LA NOBLEZA, LOS OPTIMATES Y LOS POPULARES

En realidad, las luchas que se produjeron entre 133 y 33 a.C. —un siglo especialmente convulso— tuvieron su origen dentro de las propias filas del senado. En Roma victoriosa ya hablé de la nueva élite que se había formado en Roma en el siglo III, conocida como la nobilitas. Formaban parte de esta nobleza aquellos senadores que tenían entre sus antepasados algún cónsul, y había en ella por igual familias patricias y plebeyas.

Los miembros de la nobleza tenían como objetivo seguir el camino de sus antepasados y mantener a su linaje en lo más alto. Para ellos, el consulado era el gran premio final. Pero muchos eran los llamados —decenas de aristócratas que empezaban su carrera política como cuestores— y pocos los elegidos que alcanzaban ese galardón, ya que únicamente se designaba a dos cónsules al año.

La competencia entre los nobles por acaparar los puestos de poder no dejó de crecer con el tiempo. Al principio, para destacar tan solo servían los triunfos militares, por lo que si no existía una causa justa para declarar la guerra, se la inventaban. Pero a partir del año 200, cuando los romanos empezaron a conquistar inmensos botines y conocieron por primera vez el opulento y fabuloso mundo helenístico donde la norma era «el tamaño sí que importa», los aristócratas descubrieron una nueva forma de competir entre sí: exhibir en público sus riquezas. Por eso empezaron a construir mansiones más grandes, a forrarlas de mármol y a decorarlas con obras de arte que expoliaban sobre todo en Grecia y Asia Menor (ya le tocaría el turno a Egipto).

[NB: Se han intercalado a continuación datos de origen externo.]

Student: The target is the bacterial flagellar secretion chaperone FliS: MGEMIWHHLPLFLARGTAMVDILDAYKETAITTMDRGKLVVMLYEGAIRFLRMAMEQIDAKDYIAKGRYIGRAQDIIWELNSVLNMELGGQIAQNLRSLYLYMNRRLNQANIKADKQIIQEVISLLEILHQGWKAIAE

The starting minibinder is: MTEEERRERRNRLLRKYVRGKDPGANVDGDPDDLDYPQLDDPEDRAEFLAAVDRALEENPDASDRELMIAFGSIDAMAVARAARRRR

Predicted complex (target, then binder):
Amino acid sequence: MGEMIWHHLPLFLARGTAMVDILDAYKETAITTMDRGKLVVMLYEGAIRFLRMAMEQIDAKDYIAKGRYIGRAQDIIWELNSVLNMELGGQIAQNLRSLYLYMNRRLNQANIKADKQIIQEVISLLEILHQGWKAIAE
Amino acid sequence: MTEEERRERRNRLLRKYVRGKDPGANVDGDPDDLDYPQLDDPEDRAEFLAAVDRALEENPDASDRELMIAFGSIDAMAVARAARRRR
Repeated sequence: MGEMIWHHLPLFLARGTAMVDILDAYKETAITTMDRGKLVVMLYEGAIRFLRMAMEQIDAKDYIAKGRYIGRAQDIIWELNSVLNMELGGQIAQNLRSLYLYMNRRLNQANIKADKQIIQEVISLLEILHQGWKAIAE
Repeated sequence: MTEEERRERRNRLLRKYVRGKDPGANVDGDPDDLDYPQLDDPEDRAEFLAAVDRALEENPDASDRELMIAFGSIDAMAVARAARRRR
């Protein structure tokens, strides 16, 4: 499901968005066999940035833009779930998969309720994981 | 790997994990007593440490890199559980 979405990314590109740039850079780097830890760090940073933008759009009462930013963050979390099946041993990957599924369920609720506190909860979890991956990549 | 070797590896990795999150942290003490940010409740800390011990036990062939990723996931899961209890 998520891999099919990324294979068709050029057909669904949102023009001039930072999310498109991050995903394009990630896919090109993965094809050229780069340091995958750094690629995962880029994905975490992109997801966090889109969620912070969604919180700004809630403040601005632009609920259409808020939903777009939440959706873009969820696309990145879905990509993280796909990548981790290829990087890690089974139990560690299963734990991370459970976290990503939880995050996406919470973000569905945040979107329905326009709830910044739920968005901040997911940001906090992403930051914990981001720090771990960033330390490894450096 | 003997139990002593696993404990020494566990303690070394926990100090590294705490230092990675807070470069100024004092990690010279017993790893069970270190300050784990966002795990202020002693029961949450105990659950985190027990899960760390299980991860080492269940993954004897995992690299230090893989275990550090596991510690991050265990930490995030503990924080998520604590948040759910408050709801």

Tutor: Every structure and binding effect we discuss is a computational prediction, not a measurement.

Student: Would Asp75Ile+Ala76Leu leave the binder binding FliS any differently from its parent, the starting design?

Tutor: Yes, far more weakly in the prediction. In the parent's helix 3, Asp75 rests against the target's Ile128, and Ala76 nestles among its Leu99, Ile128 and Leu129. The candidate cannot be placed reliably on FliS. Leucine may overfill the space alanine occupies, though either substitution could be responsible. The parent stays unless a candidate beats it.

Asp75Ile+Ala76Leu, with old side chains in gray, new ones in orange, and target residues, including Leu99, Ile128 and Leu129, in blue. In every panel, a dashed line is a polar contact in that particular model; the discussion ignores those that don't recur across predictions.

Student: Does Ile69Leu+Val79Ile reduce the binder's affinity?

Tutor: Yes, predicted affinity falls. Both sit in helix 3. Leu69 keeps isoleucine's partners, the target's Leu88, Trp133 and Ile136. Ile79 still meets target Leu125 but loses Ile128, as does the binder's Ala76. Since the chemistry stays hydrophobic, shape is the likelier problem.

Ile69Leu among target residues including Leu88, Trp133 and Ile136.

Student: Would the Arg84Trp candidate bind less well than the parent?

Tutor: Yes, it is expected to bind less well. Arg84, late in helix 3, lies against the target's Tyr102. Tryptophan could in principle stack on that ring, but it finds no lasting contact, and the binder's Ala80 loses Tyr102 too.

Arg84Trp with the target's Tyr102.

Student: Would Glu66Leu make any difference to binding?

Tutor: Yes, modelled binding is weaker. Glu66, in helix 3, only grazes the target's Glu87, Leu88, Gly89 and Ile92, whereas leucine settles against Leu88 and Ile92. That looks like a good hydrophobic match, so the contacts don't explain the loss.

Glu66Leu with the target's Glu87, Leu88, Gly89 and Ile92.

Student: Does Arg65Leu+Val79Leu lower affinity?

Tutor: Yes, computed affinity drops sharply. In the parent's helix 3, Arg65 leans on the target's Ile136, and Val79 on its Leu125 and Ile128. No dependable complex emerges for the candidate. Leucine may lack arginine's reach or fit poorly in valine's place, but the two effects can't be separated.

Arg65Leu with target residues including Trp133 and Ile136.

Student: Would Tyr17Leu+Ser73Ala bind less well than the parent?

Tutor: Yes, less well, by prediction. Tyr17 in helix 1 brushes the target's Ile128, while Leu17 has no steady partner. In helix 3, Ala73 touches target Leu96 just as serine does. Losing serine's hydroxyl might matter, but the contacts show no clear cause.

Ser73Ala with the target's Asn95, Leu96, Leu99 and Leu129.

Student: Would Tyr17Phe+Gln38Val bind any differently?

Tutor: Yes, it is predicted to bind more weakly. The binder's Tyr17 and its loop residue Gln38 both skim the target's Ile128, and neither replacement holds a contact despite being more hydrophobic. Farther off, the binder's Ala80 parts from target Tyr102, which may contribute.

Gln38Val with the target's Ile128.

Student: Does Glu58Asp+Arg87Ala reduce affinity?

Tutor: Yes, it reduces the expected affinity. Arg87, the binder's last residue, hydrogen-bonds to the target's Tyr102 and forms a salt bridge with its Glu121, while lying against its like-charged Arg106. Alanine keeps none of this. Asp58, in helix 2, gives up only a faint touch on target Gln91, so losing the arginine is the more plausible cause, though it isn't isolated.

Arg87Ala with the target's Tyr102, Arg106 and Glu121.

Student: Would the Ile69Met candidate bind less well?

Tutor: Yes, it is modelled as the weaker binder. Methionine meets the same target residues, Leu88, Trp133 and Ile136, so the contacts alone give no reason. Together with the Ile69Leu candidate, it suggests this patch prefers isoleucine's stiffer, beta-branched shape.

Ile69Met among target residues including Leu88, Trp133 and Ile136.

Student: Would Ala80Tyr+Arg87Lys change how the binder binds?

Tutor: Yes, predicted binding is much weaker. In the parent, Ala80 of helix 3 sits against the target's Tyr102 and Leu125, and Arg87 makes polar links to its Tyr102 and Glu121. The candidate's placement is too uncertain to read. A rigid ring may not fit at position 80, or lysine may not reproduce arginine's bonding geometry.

Muchos senadores contemplaban con alarma esta escalada de ostentación; especialmente los que no podían mantenerse a la altura o los que, como Catón el Viejo, eran tan tacaños que sabían cuántos cominos entraban en un puñado. En el año 182 el propio Catón defendió la lex Orchia, que limitaba el número de invitados que podían asistir a un banquete, y después se dictaron normas para reducir el dinero que gastaban los magistrados al celebrar fiestas o espectáculos públicos.

Pero no sirvió de nada. Los nobles romanos necesitaban conquistar prestigio ante sus iguales y, sobre todo, ante el pueblo llano que votaba en las asambleas. Por eso invertían buena parte de su patrimonio en ofrecer festejos públicos en los que la gente comía hasta hartarse (y a veces bebía vino de más de cuarenta años, como el que ofreció Sila en una ocasión) y en organizar espectáculos teatrales o luchas de gladiadores.

Esta escalada en la competencia coincidía con la época de mayor influencia del senado. En teoría, esta cámara formada por aristócratas era únicamente un órgano consultivo, mientras que la soberanía residía en las asambleas. Pero el senado poseía muchos recursos para controlar lo que votaba el pueblo.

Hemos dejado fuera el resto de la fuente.